*** RECORDED INFORMATION ***
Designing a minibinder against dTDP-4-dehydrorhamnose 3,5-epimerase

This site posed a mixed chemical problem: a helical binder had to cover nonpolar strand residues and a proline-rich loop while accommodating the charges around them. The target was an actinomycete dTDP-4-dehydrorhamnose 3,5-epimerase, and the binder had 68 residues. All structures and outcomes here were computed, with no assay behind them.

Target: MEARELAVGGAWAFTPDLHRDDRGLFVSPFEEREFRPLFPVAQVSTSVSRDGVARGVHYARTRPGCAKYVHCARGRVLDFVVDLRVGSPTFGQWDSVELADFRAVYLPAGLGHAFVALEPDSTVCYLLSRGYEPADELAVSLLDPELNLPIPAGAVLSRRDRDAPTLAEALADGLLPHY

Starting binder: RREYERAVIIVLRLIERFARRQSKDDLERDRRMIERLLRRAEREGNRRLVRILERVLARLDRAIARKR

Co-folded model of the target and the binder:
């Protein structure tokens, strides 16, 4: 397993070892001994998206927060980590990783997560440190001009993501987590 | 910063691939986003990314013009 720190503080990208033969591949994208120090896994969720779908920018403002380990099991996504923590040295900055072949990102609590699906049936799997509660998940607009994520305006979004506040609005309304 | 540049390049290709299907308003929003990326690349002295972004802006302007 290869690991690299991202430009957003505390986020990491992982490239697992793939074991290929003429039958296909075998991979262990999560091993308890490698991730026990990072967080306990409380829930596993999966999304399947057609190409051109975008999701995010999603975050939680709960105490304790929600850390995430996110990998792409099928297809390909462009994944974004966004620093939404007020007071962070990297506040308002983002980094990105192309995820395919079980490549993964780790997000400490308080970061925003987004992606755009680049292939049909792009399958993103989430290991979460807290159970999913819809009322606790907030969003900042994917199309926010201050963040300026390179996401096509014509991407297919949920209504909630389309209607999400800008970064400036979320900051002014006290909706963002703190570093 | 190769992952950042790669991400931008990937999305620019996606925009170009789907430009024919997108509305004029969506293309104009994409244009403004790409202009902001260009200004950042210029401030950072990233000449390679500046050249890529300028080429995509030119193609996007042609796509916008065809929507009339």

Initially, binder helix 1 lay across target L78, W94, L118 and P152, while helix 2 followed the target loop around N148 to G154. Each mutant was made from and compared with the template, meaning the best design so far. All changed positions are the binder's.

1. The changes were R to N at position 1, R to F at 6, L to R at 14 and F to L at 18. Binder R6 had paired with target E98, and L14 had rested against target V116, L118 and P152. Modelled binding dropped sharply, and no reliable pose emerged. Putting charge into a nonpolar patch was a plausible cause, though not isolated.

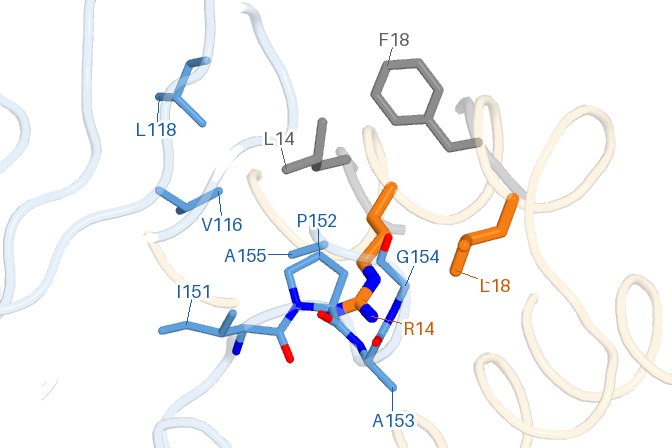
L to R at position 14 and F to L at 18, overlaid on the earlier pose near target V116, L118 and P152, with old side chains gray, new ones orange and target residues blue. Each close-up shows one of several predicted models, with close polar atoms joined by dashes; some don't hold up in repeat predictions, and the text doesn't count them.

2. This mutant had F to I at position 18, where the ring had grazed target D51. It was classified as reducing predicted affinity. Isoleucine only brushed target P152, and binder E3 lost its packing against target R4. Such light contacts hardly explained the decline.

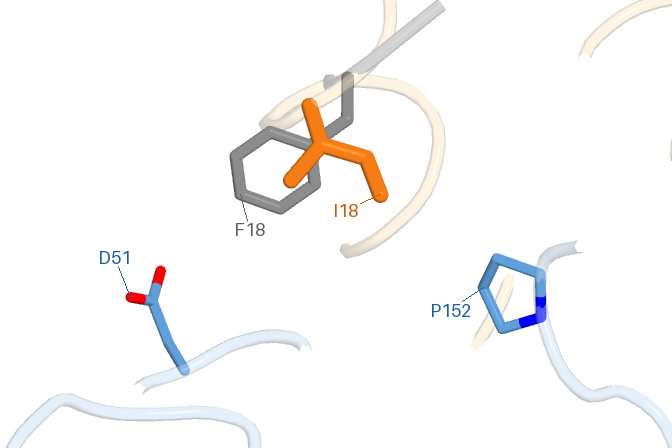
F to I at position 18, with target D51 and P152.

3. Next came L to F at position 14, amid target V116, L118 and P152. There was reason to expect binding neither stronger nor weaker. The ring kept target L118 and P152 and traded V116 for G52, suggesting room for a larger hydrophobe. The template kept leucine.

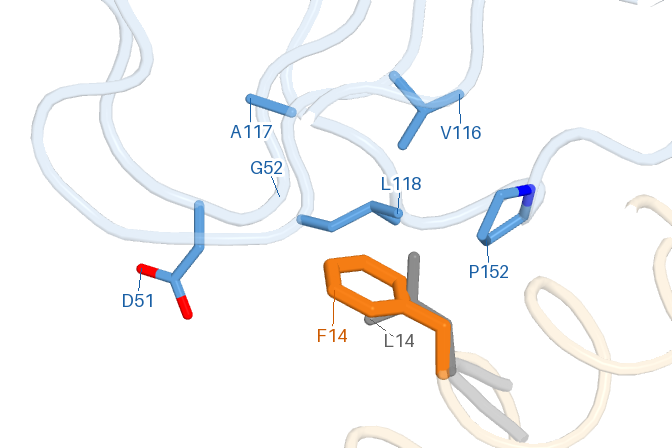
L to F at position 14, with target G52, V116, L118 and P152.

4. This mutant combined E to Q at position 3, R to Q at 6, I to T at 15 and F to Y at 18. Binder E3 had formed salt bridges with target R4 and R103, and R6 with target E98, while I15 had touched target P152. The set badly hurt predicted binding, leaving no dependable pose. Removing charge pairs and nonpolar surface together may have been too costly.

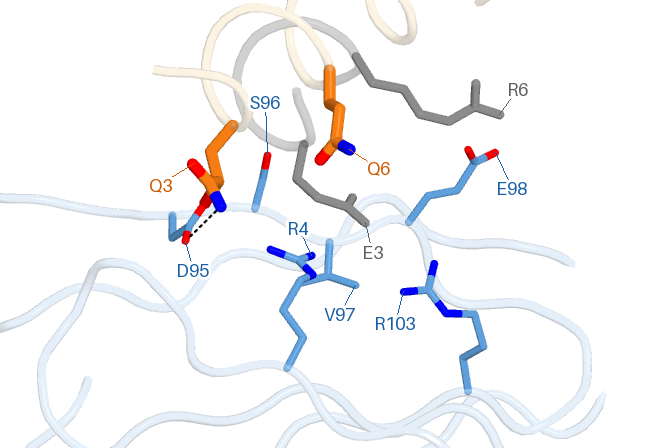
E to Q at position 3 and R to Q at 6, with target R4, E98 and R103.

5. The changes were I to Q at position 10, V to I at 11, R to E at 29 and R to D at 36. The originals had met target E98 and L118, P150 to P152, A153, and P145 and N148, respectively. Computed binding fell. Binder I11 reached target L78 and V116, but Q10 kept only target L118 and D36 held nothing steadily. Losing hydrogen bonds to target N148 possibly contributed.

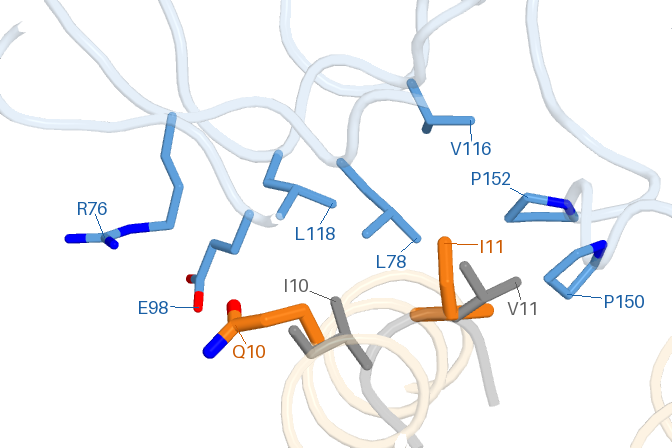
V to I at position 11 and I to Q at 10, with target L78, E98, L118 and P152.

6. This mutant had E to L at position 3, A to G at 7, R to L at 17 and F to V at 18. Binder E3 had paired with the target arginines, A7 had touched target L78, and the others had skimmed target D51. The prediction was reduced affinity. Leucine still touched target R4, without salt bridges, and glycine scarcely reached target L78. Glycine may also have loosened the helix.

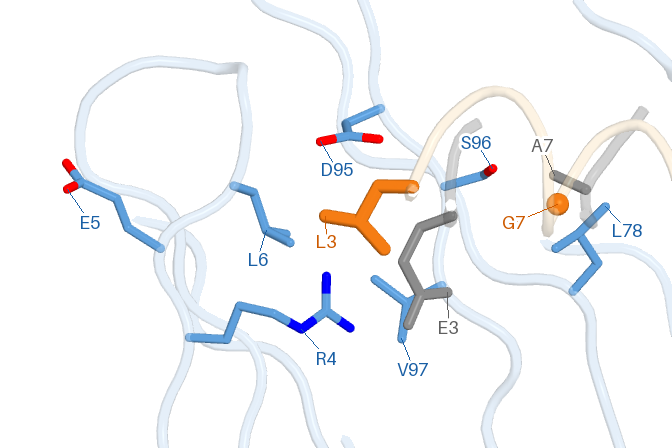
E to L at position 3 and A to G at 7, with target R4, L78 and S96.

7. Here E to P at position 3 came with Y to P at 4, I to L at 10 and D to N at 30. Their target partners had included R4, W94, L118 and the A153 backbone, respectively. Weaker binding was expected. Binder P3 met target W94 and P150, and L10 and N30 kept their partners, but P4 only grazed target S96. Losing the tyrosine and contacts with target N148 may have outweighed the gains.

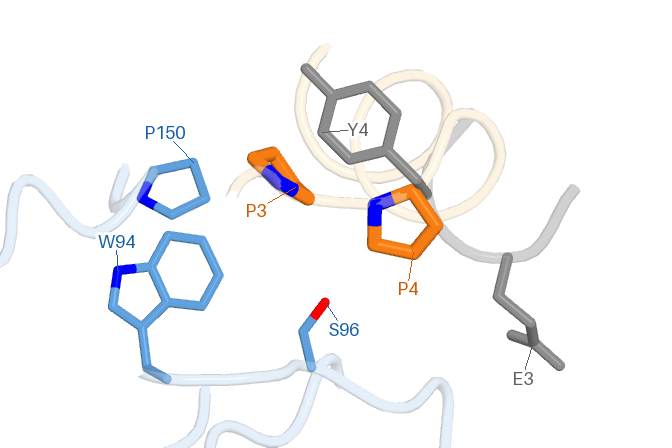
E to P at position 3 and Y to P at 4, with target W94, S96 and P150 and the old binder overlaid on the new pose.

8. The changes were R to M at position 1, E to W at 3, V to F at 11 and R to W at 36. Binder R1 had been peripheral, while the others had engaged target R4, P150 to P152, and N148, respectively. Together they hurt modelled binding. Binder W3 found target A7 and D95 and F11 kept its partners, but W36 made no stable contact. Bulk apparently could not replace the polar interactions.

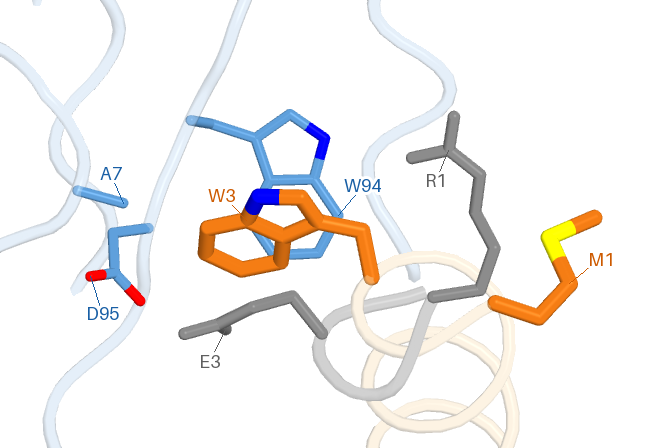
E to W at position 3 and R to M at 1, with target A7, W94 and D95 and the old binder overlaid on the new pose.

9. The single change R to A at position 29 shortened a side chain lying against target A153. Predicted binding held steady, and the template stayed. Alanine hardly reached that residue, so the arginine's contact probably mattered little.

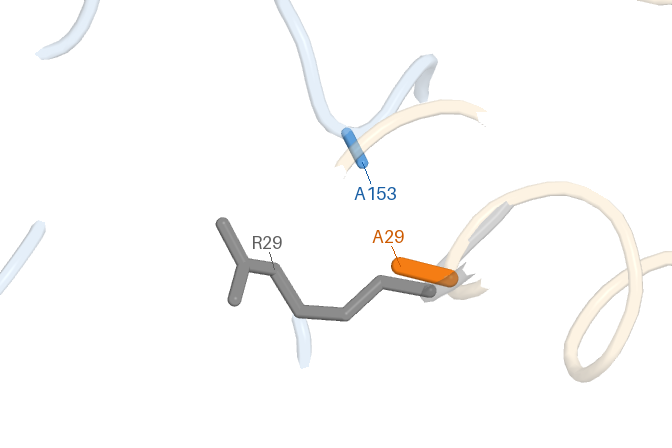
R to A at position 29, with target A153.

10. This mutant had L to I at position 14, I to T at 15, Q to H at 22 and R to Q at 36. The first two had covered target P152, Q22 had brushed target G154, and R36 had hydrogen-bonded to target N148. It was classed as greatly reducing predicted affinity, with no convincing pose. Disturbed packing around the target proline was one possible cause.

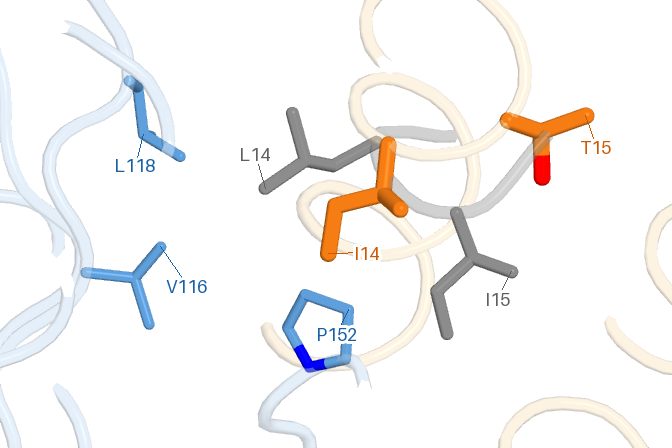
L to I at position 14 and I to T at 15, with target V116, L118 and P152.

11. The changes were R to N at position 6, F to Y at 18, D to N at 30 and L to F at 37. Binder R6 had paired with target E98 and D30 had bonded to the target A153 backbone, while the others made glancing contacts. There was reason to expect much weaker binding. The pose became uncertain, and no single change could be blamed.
*** End of RECORDED INFORMATION ***
• **DIRECTIONS FOR THIS TASK**: Return, from the data above, each line in which the string "partners" appears.

• **SOLUTION TO THIS EXERCISE**:
7. Here E to P at position 3 came with Y to P at 4, I to L at 10 and D to N at 30. Their target partners had included R4, W94, L118 and the A153 backbone, respectively. Weaker binding was expected. Binder P3 met target W94 and P150, and L10 and N30 kept their partners, but P4 only grazed target S96. Losing the tyrosine and contacts with target N148 may have outweighed the gains.
8. The changes were R to M at position 1, E to W at 3, V to F at 11 and R to W at 36. Binder R1 had been peripheral, while the others had engaged target R4, P150 to P152, and N148, respectively. Together they hurt modelled binding. Binder W3 found target A7 and D95 and F11 kept its partners, but W36 made no stable contact. Bulk apparently could not replace the polar interactions.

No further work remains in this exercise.